A continuidade entre “Acqua Movie” e o anterior “Árido Movie”, de 2005, é evidente —em ambos, o Sul e o Norte, ou o Sudeste e o Nordeste, se encontram. No “Árido”, alguém sai do Rio de Janeiro para visitar a família, numa cidade do interior de Pernambuco. Desta vez, o migrante, um apresentador de telejornal conhecido nacionalmente, sofre um infarto e morre logo na sequência de abertura.
O ressentimento do filho, digamos, ocupa toda a parte inicial do filme, e talvez não seja exagero a chamar de um tanto acadêmica. Lírio Ferreira se detém durante minutos na aspereza inicial dessa relação. Não é esse o problema, e sim o caráter nada inventivo ou sintético desse segmento. As imagens não vibram: obedecem a convenções.
Logo, felizmente, vem a viagem —que mãe e filho fazem juntos, claro— e chega-se a Nova Rocha. Ali está a família do pai de Cícero, que, por sinal, é quem manda na região. Ali se destaca seu tio, o prefeito da cidade. O jogo de sedução em torno de Cícero opõe Duda aos parentes do ex-marido. E o prefeito é um tipo excelente, tão afável quanto ameaçador.
Ou, se se prefere, a disputa se dá entre a razão sulista contra o uso e abuso do poder que o filme verifica no interior de Pernambuco. O abuso do poder se deixará ver pela ação dos jagunços a serviço do tio, cujo objetivo central é tomar assim que possível a terra onde vivem os índios. Não por acaso, ele acredita que a família chegou ao lugar antes dos próprios índios.

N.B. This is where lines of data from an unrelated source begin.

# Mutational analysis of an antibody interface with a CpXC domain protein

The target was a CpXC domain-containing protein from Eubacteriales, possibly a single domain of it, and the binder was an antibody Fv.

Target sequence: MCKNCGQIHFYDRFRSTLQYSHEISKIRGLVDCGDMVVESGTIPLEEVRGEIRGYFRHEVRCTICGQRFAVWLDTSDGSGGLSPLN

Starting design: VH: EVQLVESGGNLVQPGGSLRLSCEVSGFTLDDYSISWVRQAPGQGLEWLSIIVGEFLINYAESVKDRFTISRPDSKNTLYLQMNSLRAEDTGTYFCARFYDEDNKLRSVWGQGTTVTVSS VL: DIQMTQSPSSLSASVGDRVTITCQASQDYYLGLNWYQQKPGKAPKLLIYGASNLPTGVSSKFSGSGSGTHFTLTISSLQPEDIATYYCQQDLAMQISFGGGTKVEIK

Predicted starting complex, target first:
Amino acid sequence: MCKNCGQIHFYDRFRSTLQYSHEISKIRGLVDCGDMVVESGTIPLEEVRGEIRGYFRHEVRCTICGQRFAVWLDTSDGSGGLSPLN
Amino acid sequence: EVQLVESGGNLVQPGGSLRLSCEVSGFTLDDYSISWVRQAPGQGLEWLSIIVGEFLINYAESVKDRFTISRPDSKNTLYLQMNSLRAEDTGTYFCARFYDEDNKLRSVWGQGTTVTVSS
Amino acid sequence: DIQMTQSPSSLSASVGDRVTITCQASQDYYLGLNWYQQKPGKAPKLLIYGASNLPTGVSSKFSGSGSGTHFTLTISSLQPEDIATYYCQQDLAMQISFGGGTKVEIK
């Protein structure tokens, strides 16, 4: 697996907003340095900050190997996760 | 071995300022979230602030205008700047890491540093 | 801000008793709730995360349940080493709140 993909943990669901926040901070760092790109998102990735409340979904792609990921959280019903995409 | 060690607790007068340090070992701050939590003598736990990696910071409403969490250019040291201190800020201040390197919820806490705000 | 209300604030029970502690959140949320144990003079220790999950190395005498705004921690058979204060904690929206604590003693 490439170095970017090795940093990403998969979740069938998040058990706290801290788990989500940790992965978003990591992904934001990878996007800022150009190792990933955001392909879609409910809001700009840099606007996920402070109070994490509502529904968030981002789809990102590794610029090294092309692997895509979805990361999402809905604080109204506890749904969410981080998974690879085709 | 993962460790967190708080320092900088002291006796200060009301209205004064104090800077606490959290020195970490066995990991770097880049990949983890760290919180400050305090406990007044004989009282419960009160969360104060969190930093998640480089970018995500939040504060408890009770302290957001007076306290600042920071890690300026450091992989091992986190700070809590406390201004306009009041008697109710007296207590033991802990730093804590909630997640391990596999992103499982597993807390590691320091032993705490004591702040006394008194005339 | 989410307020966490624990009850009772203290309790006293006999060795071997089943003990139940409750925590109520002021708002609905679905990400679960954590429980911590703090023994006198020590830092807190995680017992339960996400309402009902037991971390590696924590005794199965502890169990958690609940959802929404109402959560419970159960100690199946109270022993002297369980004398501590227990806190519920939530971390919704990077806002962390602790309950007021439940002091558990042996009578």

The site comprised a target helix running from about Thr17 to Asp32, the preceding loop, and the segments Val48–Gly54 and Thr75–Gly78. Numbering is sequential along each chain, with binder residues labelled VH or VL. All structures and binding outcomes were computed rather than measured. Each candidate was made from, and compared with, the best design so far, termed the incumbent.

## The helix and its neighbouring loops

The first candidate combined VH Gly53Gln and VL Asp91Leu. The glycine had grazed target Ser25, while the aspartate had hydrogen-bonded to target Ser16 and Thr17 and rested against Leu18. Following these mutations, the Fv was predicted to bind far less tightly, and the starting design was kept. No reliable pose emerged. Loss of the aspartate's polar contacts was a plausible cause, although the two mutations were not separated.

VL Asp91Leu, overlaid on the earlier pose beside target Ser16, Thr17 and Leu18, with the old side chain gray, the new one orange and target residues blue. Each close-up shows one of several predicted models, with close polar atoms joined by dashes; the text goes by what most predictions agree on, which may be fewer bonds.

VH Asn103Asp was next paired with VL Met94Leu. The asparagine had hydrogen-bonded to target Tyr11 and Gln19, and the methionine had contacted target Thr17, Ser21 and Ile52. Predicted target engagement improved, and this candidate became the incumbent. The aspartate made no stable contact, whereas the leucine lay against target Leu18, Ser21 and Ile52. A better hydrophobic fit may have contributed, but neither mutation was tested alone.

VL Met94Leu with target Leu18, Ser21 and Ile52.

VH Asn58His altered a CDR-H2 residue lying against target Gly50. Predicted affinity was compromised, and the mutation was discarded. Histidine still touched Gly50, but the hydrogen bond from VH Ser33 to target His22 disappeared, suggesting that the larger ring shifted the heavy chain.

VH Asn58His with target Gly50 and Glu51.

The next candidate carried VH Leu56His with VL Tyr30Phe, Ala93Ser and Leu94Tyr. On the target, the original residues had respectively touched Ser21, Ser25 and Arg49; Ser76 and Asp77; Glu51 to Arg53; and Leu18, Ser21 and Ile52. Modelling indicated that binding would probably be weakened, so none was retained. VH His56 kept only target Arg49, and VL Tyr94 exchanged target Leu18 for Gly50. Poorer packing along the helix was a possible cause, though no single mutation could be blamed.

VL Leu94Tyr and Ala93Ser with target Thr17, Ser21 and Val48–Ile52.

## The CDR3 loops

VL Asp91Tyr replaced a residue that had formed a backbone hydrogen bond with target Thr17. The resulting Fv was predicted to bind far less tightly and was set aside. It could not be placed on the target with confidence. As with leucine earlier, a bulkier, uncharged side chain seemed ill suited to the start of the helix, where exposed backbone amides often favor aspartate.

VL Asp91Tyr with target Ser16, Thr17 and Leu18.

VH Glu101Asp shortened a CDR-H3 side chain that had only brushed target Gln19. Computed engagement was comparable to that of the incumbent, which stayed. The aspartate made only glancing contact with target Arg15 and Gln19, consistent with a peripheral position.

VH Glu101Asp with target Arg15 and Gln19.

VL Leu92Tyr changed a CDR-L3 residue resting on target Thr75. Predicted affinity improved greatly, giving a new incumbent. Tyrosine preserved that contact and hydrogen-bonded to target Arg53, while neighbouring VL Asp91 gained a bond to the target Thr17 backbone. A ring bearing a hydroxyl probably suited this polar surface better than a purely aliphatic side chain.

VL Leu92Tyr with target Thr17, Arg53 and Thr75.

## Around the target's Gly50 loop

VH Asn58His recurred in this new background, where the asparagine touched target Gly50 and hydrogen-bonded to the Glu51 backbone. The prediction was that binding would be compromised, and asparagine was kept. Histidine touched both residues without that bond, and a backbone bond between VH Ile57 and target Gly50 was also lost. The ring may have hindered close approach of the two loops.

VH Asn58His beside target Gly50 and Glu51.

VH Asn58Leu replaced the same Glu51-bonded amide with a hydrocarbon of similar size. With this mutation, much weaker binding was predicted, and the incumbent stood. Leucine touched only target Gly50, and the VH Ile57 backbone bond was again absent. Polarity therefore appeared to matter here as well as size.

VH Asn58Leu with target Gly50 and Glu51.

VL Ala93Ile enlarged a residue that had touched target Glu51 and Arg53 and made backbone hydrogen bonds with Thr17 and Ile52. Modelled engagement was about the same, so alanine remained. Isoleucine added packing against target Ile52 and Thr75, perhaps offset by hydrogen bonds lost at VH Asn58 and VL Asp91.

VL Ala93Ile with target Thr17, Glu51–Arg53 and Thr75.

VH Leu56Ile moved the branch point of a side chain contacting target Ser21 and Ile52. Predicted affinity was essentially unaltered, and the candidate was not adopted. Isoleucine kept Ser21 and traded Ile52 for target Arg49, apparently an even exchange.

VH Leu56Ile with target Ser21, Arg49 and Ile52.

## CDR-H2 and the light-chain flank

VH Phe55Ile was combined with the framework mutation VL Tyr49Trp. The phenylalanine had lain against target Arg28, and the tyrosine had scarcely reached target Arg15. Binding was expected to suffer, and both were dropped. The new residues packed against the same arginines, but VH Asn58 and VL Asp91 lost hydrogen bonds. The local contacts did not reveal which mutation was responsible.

Do lado da razão temos os argumentos de Duda –o pai nunca gostou da família, nunca quis voltar ou rever os parentes, são gente perigosa et cetera.
No meio disso estão, obviamente, as águas. Águas que simbolizam aqui o novo Nordeste, assim como o nome Nova Rocha deriva do fato de a cidade original, Rocha, ter sido submersa para que se construísse no lugar uma represa. Águas que provêm, em grande parte, da transposição do rio São Francisco. Elas é que parecem garantir um interior sertanejo próspero, moderno e, claro, atrasado.
A parte pernambucana do filme é, de longe, a mais interessante. A mais inventiva também. Com apenas um plano sabemos que o menino está vendo um canal da transposição. Mais três planos de aparelhos eletrônicos e já sabemos o essencial sobre Nova Rocha (ou novo Nordeste), moderno e caipira. Uma rápida intervenção dos jagunços em uma manifestação dos índios e sabemos de que lado está o poder local. Et cetera.
De que lado ficará o jovem? De seus parentes, com a galeria de retratos ameaçadoramente ilustres, ou de sua mãe, para quem a existência dos índios significa conhecimento e progresso, e não o inverso?
Com isso, podemos dividir “Acqua Movie” em duas partes distintas, que seguem a introdução, por sinal bastante sintética e eficaz na sequência de um tormentoso telefonema entre o pai e a mãe de Cícero, seguida da constatação de sua morte.
Em cada sequência, a luta pela alma de Cícero está em questão. O que parece fazer do menino uma bela e atual metáfora do Brasil atual. Ele parece encarnar um jovem país que não sabe o rumo a tomar –se o de uma difícil evolução fundada na razão ou o do caminho de um poder fundado na ignorância e no atraso. Assim se define o combate que parece ocupar Lírio Ferreira –não entre Norte e Sul, mas entre luz e trevas.